The reported RA-PCI rate of 2.8% falls within the 1–3% range reported in national and international registries. The highest ratio of RA-PCI was observed in 2011–2012, following guidelines that gave rotablation a Class I recommendation. There was a decrease in RA-PCI use after 2012, in line with the ROTAXUS trial results. This trial failed to show that an RA-based strategy was superior to standard therapy before DES implantation.4 The RA rate is increasing again, particularly after two significant events: The publication of the European Experts Consensus5 and the PREPARE-CALC trial (Comparison of Strategies to Prepare Severely Calcified Coronary Lesions).6

It is worth highlighting than a third of patients have ACS, and it is of note that 6.2% have ST elevation myocardial infarction, a clinical scenario in which atherectomy is considered with a relatively higher long-term MACE rate compared to RA-PCI in routine cases.

Two additional aspects in the analysis and discussion of Griné et al.’s study is the apparently excessively high number of balloon predilation (87.6%), which may imply non-first intention RA and non-subocclusive/occlusive disease. It would also be interesting to reflect on the low rate of intravascular imaging use, which plays a critical role in determining the severity and distribution of coronary calcification and in the selection of optimal therapeutic modalities for calcium modification during PCI; to guide the intervention, as well as the use of post-dilation (an average of only 68.3%), which may reflect this key point of low imaging usage, especially after RA and stenting.

Moreover, the use of other PCI techniques (e.g. IVL, OA and calcium modifier ballons) in the approach to calcified disease may have been used but have not been described. This is of importance, since combined (sequential) use of ablative technologies (RA or OA) followed by IVL appears to be most common practice nowadays, and algorithms for calcium evaluation and modification during the course of coronary revascularization, which incorporates multiple modalities have been provided based on calcification distribution (arch, length, thickness, index volume, nodules), assessed by intracoronary imaging and the technical characteristics of the arsenal of available devices.7

The most severe and diffusely calcified vessels may be best addressed through the sequential use of two or more calcium-modifying technologies to optimize stent expansion and minimal section area, which are key determinants of post-PCI clinical outcomes.8 Following approval, coronary IVL use rapidly increased, while utilization of RA and OA declined. The combined use of atherectomy plus IVL is now greatest for RA.

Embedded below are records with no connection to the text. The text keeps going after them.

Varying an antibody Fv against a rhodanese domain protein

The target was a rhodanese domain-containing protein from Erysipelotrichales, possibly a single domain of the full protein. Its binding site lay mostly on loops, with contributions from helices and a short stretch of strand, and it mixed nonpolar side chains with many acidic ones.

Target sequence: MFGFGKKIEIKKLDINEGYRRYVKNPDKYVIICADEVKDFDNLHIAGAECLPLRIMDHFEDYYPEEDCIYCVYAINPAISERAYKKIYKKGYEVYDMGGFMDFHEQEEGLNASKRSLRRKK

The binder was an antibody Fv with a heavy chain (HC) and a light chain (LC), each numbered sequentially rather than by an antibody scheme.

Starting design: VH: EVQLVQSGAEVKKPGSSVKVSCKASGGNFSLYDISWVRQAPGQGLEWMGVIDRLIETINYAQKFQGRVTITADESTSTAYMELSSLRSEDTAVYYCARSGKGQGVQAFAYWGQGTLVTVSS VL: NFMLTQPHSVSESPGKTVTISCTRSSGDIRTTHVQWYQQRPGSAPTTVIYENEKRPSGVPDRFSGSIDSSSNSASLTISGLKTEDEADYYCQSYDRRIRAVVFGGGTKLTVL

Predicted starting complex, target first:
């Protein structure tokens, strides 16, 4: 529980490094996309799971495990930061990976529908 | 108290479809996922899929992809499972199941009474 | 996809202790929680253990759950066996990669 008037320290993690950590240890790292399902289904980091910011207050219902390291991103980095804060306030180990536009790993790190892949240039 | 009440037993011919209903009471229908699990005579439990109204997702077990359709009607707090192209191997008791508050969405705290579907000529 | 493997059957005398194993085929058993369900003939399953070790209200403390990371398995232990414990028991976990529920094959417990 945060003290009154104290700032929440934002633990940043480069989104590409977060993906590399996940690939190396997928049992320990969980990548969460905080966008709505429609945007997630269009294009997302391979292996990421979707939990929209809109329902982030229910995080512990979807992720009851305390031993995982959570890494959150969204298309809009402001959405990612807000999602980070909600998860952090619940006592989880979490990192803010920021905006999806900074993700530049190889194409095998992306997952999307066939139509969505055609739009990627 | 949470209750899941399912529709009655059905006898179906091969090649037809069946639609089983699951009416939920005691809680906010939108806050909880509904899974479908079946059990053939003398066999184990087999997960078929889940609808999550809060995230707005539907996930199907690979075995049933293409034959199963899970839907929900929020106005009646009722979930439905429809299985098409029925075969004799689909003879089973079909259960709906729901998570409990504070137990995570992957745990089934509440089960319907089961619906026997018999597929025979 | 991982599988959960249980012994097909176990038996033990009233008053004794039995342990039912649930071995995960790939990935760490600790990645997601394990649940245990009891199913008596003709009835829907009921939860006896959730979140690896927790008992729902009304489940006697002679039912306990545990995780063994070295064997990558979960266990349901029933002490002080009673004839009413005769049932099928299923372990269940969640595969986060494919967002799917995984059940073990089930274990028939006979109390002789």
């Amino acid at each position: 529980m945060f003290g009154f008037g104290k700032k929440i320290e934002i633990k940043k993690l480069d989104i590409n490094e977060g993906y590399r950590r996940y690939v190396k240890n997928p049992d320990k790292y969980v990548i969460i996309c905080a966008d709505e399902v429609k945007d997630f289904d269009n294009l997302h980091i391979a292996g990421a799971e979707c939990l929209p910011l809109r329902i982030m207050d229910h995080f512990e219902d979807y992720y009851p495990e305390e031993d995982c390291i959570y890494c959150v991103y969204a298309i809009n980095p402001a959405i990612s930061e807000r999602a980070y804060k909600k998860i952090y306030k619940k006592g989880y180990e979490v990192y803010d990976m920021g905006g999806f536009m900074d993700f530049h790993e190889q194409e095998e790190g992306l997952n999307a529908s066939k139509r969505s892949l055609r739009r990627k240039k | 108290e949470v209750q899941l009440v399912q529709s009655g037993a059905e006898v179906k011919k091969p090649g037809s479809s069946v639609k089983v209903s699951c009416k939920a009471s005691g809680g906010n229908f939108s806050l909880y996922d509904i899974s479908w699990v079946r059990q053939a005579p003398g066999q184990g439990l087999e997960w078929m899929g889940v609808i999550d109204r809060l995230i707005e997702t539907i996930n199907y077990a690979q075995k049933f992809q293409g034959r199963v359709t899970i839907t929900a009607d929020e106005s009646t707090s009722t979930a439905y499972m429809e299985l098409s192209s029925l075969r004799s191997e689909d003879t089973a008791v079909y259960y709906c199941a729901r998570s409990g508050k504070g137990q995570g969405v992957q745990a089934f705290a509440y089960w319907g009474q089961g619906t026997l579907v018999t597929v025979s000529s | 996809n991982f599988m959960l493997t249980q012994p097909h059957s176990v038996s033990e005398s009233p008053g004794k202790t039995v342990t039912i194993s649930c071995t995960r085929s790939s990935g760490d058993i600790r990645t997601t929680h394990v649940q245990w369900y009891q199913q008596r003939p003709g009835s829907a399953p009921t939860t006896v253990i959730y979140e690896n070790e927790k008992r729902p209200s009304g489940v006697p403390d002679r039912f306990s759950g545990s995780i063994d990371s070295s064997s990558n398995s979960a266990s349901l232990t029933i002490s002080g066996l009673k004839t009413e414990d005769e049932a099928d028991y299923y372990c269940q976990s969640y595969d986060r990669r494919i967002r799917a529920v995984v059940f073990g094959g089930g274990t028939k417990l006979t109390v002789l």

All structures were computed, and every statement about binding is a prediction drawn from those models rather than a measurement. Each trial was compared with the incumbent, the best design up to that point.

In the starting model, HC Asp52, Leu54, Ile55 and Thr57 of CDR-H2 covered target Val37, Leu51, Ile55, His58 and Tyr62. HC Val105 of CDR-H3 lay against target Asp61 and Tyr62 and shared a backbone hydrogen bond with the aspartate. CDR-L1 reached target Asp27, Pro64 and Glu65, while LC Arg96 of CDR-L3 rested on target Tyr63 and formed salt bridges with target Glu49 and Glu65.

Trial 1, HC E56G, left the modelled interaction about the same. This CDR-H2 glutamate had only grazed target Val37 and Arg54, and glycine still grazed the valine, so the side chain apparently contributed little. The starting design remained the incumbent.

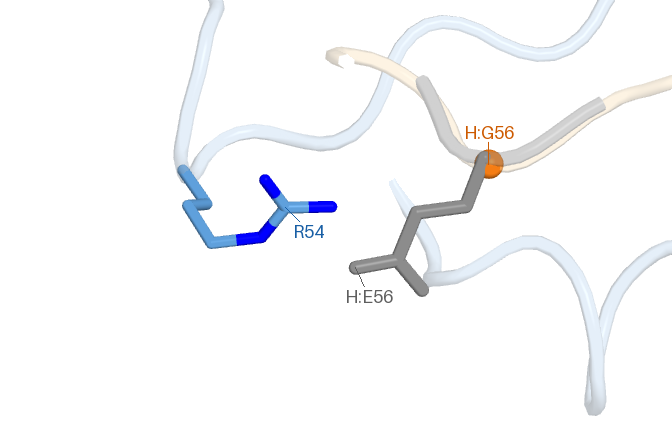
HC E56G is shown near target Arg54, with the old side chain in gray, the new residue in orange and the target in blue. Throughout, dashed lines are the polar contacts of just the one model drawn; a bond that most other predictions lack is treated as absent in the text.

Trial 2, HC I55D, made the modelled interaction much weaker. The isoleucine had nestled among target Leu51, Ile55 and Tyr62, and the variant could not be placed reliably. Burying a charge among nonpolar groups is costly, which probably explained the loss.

Unfortunately, the few randomized, comparative studies of calcium-modifying technologies are underpowered to assess meaningful clinical outcomes.9 Studies available to date suggest that after RA, cutting balloon dilatation offers no benefit compared with noncompliant balloon dilatation with respect to subsequent MSA.10 Similarly, smaller comparative mechanistic studies using systematic intravascular imaging suggest that a single 1.5 mm RA burr may have greater atheroablative impact than OA.11

Finally, it would be noteworthy to undertake a national multicenter study, combining the experience from other high-volume centers, to carry out a more comprehensive analysis that better reflects the national reality in the treatment of coronary artery disease calcified by PCI.